FIG. 5 is a diagram showing a configuration of a magnetic memory device according to still another embodiment of the present invention.

FIG. 6 is a circuit diagram showing an example of a configuration of a memory cell array of MRAM.

FIG. 7 is a cross-sectional view showing an example of the configuration of a memory cell.

FIG. 8 is a diagram illustrating in detail a configuration of a portion related to data writing of the memory cell array illustrated in FIG.

FIG. 9 is a diagram showing an example of a pulse current waveform at the time of writing in the conventional magnetic memory device.

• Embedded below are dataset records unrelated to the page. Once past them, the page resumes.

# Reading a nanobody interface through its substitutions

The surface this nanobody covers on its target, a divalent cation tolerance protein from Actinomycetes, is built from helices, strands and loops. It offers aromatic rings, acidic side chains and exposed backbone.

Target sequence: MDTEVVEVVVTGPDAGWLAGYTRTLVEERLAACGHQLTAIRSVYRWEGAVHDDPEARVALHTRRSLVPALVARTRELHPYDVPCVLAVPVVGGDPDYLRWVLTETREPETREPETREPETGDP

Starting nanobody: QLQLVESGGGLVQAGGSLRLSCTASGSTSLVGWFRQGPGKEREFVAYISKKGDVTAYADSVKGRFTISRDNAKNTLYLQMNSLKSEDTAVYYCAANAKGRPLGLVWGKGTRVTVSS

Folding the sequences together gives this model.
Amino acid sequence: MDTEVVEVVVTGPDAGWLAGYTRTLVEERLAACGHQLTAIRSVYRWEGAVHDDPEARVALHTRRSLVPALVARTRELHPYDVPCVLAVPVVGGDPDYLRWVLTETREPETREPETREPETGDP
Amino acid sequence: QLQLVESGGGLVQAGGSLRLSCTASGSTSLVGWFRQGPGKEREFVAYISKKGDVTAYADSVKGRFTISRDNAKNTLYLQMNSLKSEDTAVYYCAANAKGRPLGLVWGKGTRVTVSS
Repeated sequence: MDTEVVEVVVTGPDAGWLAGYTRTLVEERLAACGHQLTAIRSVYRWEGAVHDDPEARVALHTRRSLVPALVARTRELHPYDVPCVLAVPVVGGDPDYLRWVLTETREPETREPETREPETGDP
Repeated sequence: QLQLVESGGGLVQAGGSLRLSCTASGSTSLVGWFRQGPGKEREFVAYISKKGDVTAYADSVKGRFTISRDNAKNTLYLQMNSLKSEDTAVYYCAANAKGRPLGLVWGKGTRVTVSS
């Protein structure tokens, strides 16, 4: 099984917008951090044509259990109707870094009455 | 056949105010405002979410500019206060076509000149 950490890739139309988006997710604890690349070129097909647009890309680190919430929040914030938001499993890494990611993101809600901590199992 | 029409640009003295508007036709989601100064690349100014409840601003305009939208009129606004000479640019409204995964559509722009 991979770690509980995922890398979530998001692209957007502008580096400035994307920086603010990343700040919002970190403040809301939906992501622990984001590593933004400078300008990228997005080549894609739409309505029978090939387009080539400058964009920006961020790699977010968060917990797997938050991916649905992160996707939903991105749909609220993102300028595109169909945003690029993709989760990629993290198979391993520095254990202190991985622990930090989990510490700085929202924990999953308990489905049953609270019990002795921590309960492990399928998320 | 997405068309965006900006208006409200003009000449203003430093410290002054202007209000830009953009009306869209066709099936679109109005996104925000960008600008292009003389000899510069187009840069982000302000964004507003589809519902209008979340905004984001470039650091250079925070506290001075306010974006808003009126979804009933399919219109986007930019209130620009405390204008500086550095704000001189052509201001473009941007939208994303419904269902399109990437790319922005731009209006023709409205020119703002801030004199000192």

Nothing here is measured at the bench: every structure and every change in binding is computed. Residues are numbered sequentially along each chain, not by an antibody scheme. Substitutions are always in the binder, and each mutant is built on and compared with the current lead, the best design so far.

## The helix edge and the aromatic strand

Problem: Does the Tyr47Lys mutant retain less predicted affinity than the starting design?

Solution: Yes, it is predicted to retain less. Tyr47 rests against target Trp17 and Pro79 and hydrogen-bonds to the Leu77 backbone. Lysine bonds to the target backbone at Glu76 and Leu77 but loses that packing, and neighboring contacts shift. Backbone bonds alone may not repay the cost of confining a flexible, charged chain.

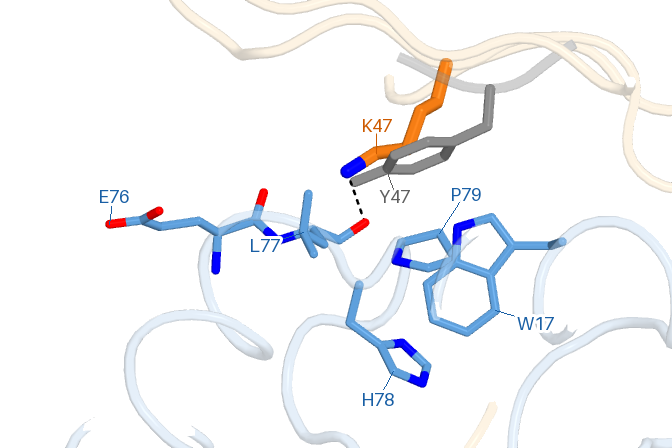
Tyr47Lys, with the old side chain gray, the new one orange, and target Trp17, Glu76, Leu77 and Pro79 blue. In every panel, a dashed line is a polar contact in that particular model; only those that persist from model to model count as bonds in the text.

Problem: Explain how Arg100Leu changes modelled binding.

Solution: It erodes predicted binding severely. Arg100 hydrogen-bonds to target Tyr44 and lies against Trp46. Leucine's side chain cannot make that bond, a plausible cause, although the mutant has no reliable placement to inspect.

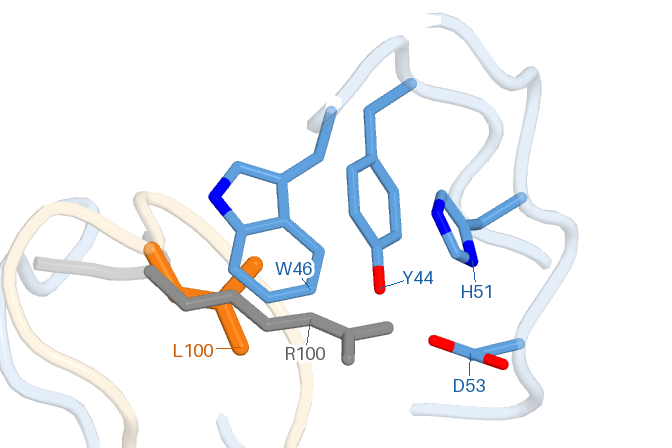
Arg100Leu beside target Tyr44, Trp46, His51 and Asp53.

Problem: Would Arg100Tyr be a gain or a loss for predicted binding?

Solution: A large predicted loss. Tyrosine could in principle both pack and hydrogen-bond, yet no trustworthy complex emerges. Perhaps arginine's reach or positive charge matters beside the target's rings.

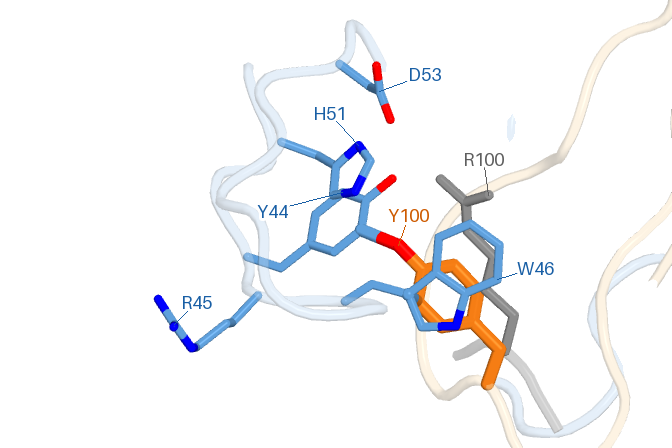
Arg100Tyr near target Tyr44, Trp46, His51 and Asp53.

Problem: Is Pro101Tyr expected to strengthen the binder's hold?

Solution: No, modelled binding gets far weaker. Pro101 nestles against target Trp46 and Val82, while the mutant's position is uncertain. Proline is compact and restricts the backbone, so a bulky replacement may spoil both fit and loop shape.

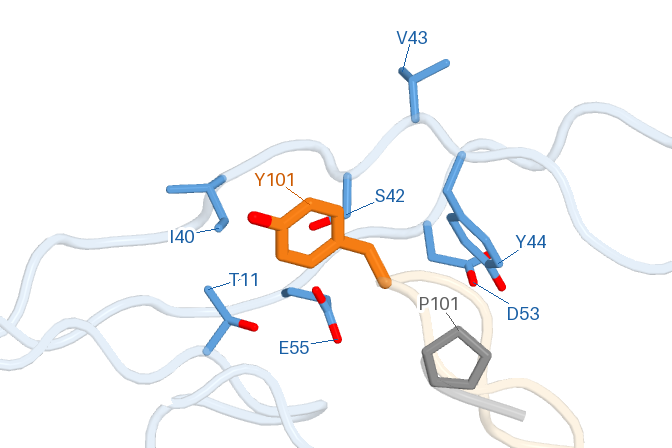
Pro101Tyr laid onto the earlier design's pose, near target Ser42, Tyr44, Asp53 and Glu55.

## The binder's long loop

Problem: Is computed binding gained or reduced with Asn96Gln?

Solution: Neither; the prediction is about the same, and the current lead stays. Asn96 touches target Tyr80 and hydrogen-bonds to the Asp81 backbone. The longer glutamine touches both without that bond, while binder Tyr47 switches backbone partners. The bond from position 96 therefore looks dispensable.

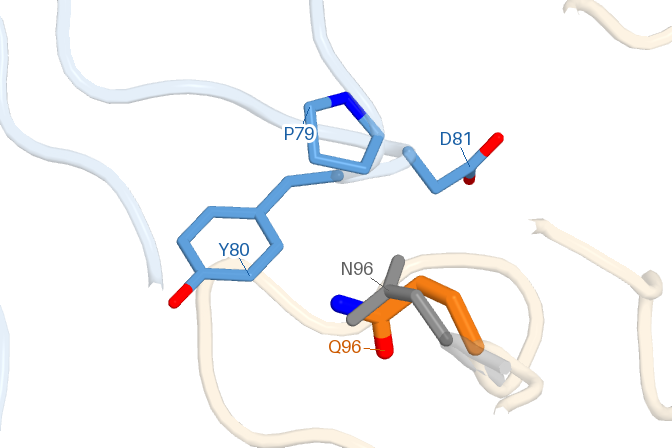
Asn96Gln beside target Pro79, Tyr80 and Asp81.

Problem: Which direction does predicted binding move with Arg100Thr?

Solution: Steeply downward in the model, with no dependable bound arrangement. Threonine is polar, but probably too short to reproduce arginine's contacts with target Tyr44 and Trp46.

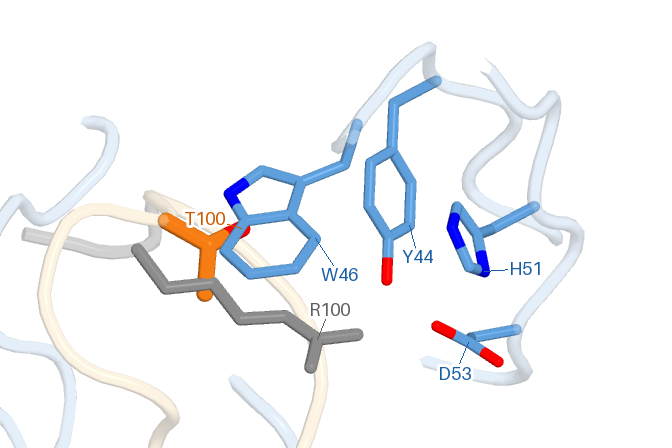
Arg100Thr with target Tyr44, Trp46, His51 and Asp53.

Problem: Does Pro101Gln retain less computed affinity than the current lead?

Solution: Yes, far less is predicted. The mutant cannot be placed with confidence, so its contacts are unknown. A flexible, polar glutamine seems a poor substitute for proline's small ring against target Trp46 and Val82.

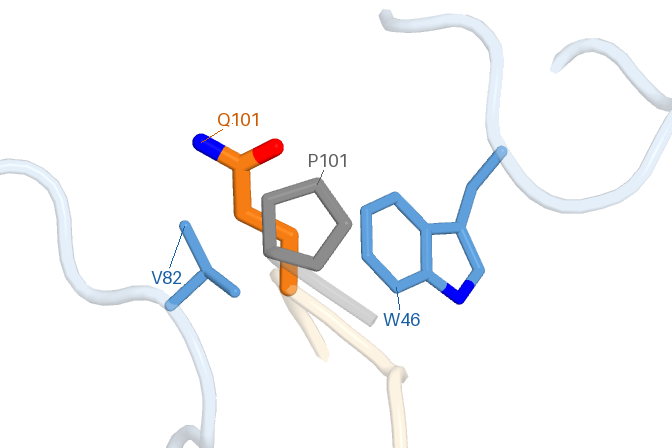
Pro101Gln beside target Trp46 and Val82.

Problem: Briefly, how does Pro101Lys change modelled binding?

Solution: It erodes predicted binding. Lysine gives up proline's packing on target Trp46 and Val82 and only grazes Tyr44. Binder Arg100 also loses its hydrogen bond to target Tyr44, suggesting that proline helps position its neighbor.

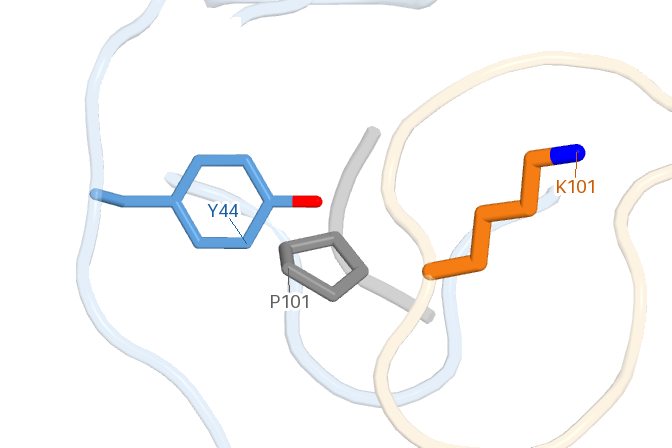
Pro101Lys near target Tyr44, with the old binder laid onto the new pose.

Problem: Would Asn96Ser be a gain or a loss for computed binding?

FIG. 10 is a diagram showing an example of a pulse current waveform at the time of writing in the magnetic memory device of the present invention.

[Explanation of symbols]

M11-M33 Magnetoresistive element 141, 142, 151-154 constant current source φ100, φ200 switch element WWL1 to WWL3 write lines BL1 to BL3 bit lines φWWL11 to φWWWL32 switch element φBL1 to φBL3 switch elements T1 to T4 transistors C10, C20 parasitic capacitance

Claims (8)

[Claims] 1. A plurality of memory cells provided with a magnetoresistive element and arranged in a matrix, a current source for supplying a current, a plurality of wirings for applying a magnetic field to the memory cells, and a plurality of wirings for each of the plurality of wirings. A magnetic memory device comprising: a switch element that supplies a current from the current source; and a switch element that separates the current source from the plurality of switch elements. 2. A plurality of memory cells provided with a magnetoresistive element and arranged in a matrix, a plurality of write lines for applying a magnetic field to the memory cells, and provided for each of the plurality of write lines. A first switch element for supplying a current to a write line, a plurality of bit lines arranged to intersect the plurality of write lines and connected to the memory cells, and provided for each of the plurality of bit lines. A second switching element for supplying a current to a corresponding bit line, and a magnetic memory device having one or more third switching elements for disconnecting the power supply circuit from the plurality of first switching elements. And / or a fourth switch element for disconnecting the power supply circuit from the plurality of second switch elements. 3. The power supply circuit, wherein the write line is connected to the first switch element through the third switch element, and the bit line is the second switch element and the fourth switch element. 3. The magnetic memory device according to claim 2, wherein the power supply circuit connected to the power supply circuit is the same power supply circuit. 4. The magnetic memory device according to claim 2, wherein in the power supply circuit, the write line and the bit line are connected to a constant current source. 5. The magnetic memory device according to claim 2, wherein the third switch element and the fourth switch element are MOS field effect transistors. 6. When writing data to the magnetoresistive element, a current is applied to the corresponding write line and bit line,
The magnetic memory device according to claim 2, wherein the magnetic fields respectively induced by the currents are applied to the magnetoresistive element. 7. The write line is configured by connecting one ends of wirings arranged so as to sandwich the element row of the magnetoresistive element to each other, and connecting the write line to one constant current source, A plurality of fifth switch elements are provided in the first switch element connected to the line, and by switching the plurality of fifth switch elements, a current flows in the write line bidirectionally. The magnetic memory device according to claim 2. 8. The write line is configured by connecting one ends of wirings arranged so as to sandwich the element row of the magnetoresistive element to each other, and connecting the write line to a plurality of constant current sources. 7. The magnetic memory device according to claim 2, wherein a current flows bidirectionally in the write line by the constant current source.